Work is performed whenever a force moves an object. When a person lifts an object, he or she is performing work. More work is done if the object is heavier or if it is lifted higher. Work, then, depends on the force acting on the object as well as the distance it is moved. The amount of work done (W) can be calculated by multiplying the magnitude of the force acting on an object (F) by the distance the object moves (d), using the equation W = F. d. Force and distance are vector quantities, that is, they have both a magnitude and a direction. The direction of the force and distance are important in work calculations, as will be discussed below. Using the English system of measurement, the force is measured in pounds (lb) and the distance is measured in feet (ft).
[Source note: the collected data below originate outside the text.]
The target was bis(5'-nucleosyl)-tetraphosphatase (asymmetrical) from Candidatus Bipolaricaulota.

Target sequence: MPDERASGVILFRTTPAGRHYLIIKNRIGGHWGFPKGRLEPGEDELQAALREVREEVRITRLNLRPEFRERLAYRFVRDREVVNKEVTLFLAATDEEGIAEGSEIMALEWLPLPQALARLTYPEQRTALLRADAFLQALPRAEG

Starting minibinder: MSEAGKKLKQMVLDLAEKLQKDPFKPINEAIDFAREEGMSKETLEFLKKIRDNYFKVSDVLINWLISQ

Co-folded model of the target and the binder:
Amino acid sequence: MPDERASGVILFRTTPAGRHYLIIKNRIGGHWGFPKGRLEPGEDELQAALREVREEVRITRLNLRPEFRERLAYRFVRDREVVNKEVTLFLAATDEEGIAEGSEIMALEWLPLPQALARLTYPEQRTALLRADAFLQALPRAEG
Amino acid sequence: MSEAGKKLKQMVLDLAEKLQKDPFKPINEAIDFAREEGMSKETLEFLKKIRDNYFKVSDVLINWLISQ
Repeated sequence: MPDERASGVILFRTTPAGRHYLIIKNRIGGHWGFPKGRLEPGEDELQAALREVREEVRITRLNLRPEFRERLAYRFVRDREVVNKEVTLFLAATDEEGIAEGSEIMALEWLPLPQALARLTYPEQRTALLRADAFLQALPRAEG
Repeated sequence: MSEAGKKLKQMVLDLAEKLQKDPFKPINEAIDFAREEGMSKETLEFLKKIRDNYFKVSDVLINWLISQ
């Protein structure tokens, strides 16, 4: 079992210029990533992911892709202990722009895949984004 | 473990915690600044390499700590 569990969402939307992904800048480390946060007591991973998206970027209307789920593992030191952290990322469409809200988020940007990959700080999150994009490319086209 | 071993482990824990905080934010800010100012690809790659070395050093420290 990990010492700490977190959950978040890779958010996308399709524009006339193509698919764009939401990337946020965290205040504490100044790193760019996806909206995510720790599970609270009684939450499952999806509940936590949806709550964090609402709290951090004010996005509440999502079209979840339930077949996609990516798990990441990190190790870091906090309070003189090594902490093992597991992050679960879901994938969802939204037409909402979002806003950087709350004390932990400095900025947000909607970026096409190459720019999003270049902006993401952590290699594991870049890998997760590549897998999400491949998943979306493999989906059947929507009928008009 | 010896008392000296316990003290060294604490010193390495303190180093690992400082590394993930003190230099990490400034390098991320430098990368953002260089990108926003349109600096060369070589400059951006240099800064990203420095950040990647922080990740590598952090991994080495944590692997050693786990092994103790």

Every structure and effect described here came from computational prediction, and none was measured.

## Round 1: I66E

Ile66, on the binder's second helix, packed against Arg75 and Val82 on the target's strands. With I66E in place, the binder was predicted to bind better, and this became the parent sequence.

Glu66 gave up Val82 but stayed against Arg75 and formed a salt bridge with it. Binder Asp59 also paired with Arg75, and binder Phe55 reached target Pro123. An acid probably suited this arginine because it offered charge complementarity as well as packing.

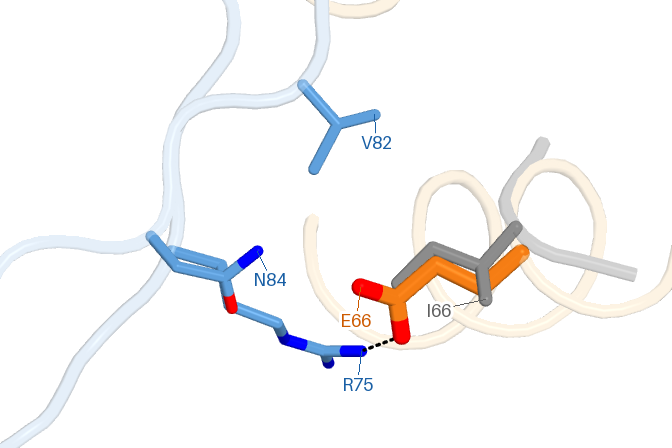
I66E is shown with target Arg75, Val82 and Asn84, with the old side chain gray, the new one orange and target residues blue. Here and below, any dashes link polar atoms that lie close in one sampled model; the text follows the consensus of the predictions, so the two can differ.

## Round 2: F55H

The product of the two, or the work done, is then measured as foot-pounds (ft-lb). With the metric, or SI, system, the unit of force is the Newton (N) and the unit of distance is the meter (m). The resulting unit for work is the Newton-meter (N-m), otherwise known as the joule (J), named after the English physicist James Prescott Joule. One joule is equal to 0.7376 ft-lb. The unit for work, the joule, is the same as the unit for energy. When work is performed, energy is transferred from one object to another through mechanical means.

It is important to understand that work is only performed when an object moves. For example, work is not performed when the velocity of an object is perpendicular to the direction of the force. An object in circular motion about another object can be said to be moved by the other object, and yet no work is being done. Also, if a person holds a 12-lb (53.5 N) box of books while standing still, he is not performing any work. However, if the person lifted the box off the ground, say a distance of 3 ft (1 m), he is performing work. The work performed by the person is the product of the force times the distance, or 12 times 3, or 36 ft-lb (or 53.5 N-m, or 53.5 J). Work is also only done if the force is exerted in the same direction as the movement. If a person holds the 12-lb box of books, he is exerting a force in the upward direction on the box (against the force of gravity). If this person is holding the 12-lb box of books while traveling in a car, even though the box is moving, the person does no work on the box because the force he is exerting is not in the same direction as the motion of the box.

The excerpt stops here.